_DATA_:
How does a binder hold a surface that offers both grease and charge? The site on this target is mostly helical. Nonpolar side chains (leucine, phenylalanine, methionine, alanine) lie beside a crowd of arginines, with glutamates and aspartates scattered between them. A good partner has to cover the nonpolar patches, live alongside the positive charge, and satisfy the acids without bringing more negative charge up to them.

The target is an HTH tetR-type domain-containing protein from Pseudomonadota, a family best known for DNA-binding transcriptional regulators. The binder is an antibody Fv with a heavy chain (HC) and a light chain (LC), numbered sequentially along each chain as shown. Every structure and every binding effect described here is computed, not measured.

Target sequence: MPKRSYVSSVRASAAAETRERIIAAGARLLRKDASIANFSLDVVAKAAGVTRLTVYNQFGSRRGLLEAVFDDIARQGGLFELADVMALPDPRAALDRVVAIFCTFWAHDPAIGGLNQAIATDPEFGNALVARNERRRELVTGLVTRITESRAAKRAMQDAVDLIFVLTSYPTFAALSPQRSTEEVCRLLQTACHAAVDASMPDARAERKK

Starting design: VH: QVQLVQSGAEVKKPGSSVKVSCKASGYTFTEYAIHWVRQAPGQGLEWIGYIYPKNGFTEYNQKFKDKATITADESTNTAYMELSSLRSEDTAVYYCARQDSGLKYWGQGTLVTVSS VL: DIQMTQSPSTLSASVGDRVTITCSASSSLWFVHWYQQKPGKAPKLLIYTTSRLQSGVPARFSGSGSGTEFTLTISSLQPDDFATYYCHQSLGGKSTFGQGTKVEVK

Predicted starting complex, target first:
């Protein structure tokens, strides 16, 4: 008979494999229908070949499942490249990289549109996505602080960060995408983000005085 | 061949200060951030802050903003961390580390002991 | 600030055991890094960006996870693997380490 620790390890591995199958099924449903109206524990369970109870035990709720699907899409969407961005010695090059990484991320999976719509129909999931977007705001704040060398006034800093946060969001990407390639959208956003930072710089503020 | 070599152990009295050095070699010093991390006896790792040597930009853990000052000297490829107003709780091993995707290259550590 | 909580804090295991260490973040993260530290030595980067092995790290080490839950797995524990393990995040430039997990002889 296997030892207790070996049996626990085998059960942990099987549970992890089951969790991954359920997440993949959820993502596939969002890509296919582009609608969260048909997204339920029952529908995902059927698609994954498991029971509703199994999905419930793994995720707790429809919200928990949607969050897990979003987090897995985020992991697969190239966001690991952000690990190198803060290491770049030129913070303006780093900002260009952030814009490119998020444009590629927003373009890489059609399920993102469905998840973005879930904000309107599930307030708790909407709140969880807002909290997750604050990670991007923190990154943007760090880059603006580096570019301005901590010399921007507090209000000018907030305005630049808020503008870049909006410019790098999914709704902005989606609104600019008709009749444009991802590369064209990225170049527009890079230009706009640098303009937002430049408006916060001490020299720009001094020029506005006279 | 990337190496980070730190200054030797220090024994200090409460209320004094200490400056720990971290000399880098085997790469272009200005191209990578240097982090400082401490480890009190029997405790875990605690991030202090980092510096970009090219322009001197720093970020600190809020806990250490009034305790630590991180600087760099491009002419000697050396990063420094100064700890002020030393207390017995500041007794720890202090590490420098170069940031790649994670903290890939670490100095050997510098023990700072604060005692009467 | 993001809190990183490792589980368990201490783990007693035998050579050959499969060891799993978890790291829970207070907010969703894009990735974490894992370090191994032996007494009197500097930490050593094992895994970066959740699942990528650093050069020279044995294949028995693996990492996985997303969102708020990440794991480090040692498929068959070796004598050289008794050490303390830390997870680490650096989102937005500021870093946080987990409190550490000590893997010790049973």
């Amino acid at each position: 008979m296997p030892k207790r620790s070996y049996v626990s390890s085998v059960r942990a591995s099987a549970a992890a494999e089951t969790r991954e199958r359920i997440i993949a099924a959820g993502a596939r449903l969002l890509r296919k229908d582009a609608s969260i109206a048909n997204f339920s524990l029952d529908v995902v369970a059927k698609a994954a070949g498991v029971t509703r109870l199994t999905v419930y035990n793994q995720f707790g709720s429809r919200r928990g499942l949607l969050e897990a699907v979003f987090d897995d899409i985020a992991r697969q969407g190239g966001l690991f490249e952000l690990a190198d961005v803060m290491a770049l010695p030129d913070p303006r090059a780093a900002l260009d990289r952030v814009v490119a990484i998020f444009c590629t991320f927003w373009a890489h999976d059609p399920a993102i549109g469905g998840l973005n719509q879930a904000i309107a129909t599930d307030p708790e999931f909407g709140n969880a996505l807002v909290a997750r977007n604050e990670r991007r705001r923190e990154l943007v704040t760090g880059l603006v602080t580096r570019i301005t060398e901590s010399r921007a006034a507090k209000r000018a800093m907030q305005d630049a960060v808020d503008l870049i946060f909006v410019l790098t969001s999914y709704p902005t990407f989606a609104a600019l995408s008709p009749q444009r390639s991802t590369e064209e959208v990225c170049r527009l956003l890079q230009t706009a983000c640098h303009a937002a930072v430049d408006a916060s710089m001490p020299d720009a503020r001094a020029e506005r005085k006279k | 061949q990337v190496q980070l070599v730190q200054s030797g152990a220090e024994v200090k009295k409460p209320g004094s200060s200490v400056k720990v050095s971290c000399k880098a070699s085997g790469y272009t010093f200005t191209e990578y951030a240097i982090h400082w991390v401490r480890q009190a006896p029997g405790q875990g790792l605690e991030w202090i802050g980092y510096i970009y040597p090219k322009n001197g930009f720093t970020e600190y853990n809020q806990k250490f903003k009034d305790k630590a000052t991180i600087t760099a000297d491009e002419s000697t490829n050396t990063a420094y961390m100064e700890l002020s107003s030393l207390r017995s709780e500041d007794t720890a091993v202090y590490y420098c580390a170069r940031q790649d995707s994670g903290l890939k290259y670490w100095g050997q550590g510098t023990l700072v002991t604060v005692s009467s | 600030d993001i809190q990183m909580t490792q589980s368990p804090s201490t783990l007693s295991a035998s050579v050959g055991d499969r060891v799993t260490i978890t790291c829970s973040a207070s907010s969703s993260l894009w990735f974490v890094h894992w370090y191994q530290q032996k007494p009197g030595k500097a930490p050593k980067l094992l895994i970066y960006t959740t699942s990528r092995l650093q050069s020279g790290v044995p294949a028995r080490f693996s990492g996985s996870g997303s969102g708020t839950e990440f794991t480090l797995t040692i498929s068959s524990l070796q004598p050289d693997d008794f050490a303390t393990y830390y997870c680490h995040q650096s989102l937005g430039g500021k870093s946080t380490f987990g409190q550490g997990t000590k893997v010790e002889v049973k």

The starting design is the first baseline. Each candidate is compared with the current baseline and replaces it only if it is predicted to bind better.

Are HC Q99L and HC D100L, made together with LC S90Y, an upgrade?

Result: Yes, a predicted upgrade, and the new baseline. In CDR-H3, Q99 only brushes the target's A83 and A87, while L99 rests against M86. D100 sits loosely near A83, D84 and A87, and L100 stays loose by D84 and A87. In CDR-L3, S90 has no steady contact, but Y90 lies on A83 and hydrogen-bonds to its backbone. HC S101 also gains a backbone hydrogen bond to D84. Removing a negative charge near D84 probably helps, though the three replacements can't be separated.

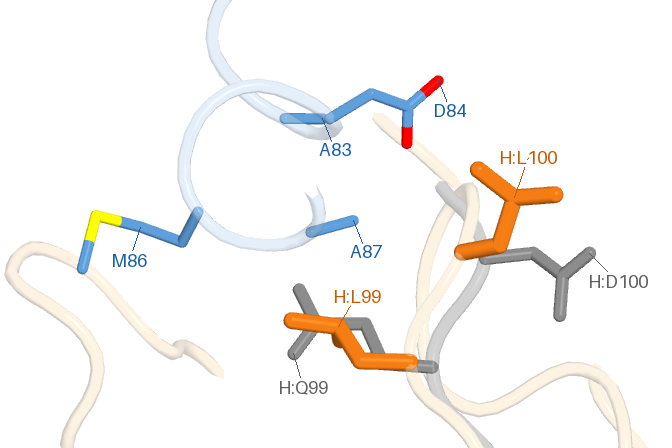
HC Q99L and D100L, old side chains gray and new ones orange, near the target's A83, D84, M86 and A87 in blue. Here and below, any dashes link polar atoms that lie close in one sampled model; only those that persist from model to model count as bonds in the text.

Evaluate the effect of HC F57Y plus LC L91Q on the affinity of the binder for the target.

_WORK ITEM_: Repeat the data above exactly, images excluded.

_ANSWER BELOW_:
How does a binder hold a surface that offers both grease and charge? The site on this target is mostly helical. Nonpolar side chains (leucine, phenylalanine, methionine, alanine) lie beside a crowd of arginines, with glutamates and aspartates scattered between them. A good partner has to cover the nonpolar patches, live alongside the positive charge, and satisfy the acids without bringing more negative charge up to them.

The target is an HTH tetR-type domain-containing protein from Pseudomonadota, a family best known for DNA-binding transcriptional regulators. The binder is an antibody Fv with a heavy chain (HC) and a light chain (LC), numbered sequentially along each chain as shown. Every structure and every binding effect described here is computed, not measured.

Target sequence: MPKRSYVSSVRASAAAETRERIIAAGARLLRKDASIANFSLDVVAKAAGVTRLTVYNQFGSRRGLLEAVFDDIARQGGLFELADVMALPDPRAALDRVVAIFCTFWAHDPAIGGLNQAIATDPEFGNALVARNERRRELVTGLVTRITESRAAKRAMQDAVDLIFVLTSYPTFAALSPQRSTEEVCRLLQTACHAAVDASMPDARAERKK

Starting design: VH: QVQLVQSGAEVKKPGSSVKVSCKASGYTFTEYAIHWVRQAPGQGLEWIGYIYPKNGFTEYNQKFKDKATITADESTNTAYMELSSLRSEDTAVYYCARQDSGLKYWGQGTLVTVSS VL: DIQMTQSPSTLSASVGDRVTITCSASSSLWFVHWYQQKPGKAPKLLIYTTSRLQSGVPARFSGSGSGTEFTLTISSLQPDDFATYYCHQSLGGKSTFGQGTKVEVK

Predicted starting complex, target first:
């Protein structure tokens, strides 16, 4: 008979494999229908070949499942490249990289549109996505602080960060995408983000005085 | 061949200060951030802050903003961390580390002991 | 600030055991890094960006996870693997380490 620790390890591995199958099924449903109206524990369970109870035990709720699907899409969407961005010695090059990484991320999976719509129909999931977007705001704040060398006034800093946060969001990407390639959208956003930072710089503020 | 070599152990009295050095070699010093991390006896790792040597930009853990000052000297490829107003709780091993995707290259550590 | 909580804090295991260490973040993260530290030595980067092995790290080490839950797995524990393990995040430039997990002889 296997030892207790070996049996626990085998059960942990099987549970992890089951969790991954359920997440993949959820993502596939969002890509296919582009609608969260048909997204339920029952529908995902059927698609994954498991029971509703199994999905419930793994995720707790429809919200928990949607969050897990979003987090897995985020992991697969190239966001690991952000690990190198803060290491770049030129913070303006780093900002260009952030814009490119998020444009590629927003373009890489059609399920993102469905998840973005879930904000309107599930307030708790909407709140969880807002909290997750604050990670991007923190990154943007760090880059603006580096570019301005901590010399921007507090209000000018907030305005630049808020503008870049909006410019790098999914709704902005989606609104600019008709009749444009991802590369064209990225170049527009890079230009706009640098303009937002430049408006916060001490020299720009001094020029506005006279 | 990337190496980070730190200054030797220090024994200090409460209320004094200490400056720990971290000399880098085997790469272009200005191209990578240097982090400082401490480890009190029997405790875990605690991030202090980092510096970009090219322009001197720093970020600190809020806990250490009034305790630590991180600087760099491009002419000697050396990063420094100064700890002020030393207390017995500041007794720890202090590490420098170069940031790649994670903290890939670490100095050997510098023990700072604060005692009467 | 993001809190990183490792589980368990201490783990007693035998050579050959499969060891799993978890790291829970207070907010969703894009990735974490894992370090191994032996007494009197500097930490050593094992895994970066959740699942990528650093050069020279044995294949028995693996990492996985997303969102708020990440794991480090040692498929068959070796004598050289008794050490303390830390997870680490650096989102937005500021870093946080987990409190550490000590893997010790049973």
């Amino acid at each position: 008979m296997p030892k207790r620790s070996y049996v626990s390890s085998v059960r942990a591995s099987a549970a992890a494999e089951t969790r991954e199958r359920i997440i993949a099924a959820g993502a596939r449903l969002l890509r296919k229908d582009a609608s969260i109206a048909n997204f339920s524990l029952d529908v995902v369970a059927k698609a994954a070949g498991v029971t509703r109870l199994t999905v419930y035990n793994q995720f707790g709720s429809r919200r928990g499942l949607l969050e897990a699907v979003f987090d897995d899409i985020a992991r697969q969407g190239g966001l690991f490249e952000l690990a190198d961005v803060m290491a770049l010695p030129d913070p303006r090059a780093a900002l260009d990289r952030v814009v490119a990484i998020f444009c590629t991320f927003w373009a890489h999976d059609p399920a993102i549109g469905g998840l973005n719509q879930a904000i309107a129909t599930d307030p708790e999931f909407g709140n969880a996505l807002v909290a997750r977007n604050e990670r991007r705001r923190e990154l943007v704040t760090g880059l603006v602080t580096r570019i301005t060398e901590s010399r921007a006034a507090k209000r000018a800093m907030q305005d630049a960060v808020d503008l870049i946060f909006v410019l790098t969001s999914y709704p902005t990407f989606a609104a600019l995408s008709p009749q444009r390639s991802t590369e064209e959208v990225c170049r527009l956003l890079q230009t706009a983000c640098h303009a937002a930072v430049d408006a916060s710089m001490p020299d720009a503020r001094a020029e506005r005085k006279k | 061949q990337v190496q980070l070599v730190q200054s030797g152990a220090e024994v200090k009295k409460p209320g004094s200060s200490v400056k720990v050095s971290c000399k880098a070699s085997g790469y272009t010093f200005t191209e990578y951030a240097i982090h400082w991390v401490r480890q009190a006896p029997g405790q875990g790792l605690e991030w202090i802050g980092y510096i970009y040597p090219k322009n001197g930009f720093t970020e600190y853990n809020q806990k250490f903003k009034d305790k630590a000052t991180i600087t760099a000297d491009e002419s000697t490829n050396t990063a420094y961390m100064e700890l002020s107003s030393l207390r017995s709780e500041d007794t720890a091993v202090y590490y420098c580390a170069r940031q790649d995707s994670g903290l890939k290259y670490w100095g050997q550590g510098t023990l700072v002991t604060v005692s009467s | 600030d993001i809190q990183m909580t490792q589980s368990p804090s201490t783990l007693s295991a035998s050579v050959g055991d499969r060891v799993t260490i978890t790291c829970s973040a207070s907010s969703s993260l894009w990735f974490v890094h894992w370090y191994q530290q032996k007494p009197g030595k500097a930490p050593k980067l094992l895994i970066y960006t959740t699942s990528r092995l650093q050069s020279g790290v044995p294949a028995r080490f693996s990492g996985s996870g997303s969102g708020t839950e990440f794991t480090l797995t040692i498929s068959s524990l070796q004598p050289d693997d008794f050490a303390t393990y830390y997870c680490h995040q650096s989102l937005g430039g500021k870093s946080t380490f987990g409190q550490g997990t000590k893997v010790e002889v049973k």

The starting design is the first baseline. Each candidate is compared with the current baseline and replaces it only if it is predicted to bind better.

Are HC Q99L and HC D100L, made together with LC S90Y, an upgrade?

Result: Yes, a predicted upgrade, and the new baseline. In CDR-H3, Q99 only brushes the target's A83 and A87, while L99 rests against M86. D100 sits loosely near A83, D84 and A87, and L100 stays loose by D84 and A87. In CDR-L3, S90 has no steady contact, but Y90 lies on A83 and hydrogen-bonds to its backbone. HC S101 also gains a backbone hydrogen bond to D84. Removing a negative charge near D84 probably helps, though the three replacements can't be separated.

HC Q99L and D100L, old side chains gray and new ones orange, near the target's A83, D84, M86 and A87 in blue. Here and below, any dashes link polar atoms that lie close in one sampled model; only those that persist from model to model count as bonds in the text.

Evaluate the effect of HC F57Y plus LC L91Q on the affinity of the binder for the target.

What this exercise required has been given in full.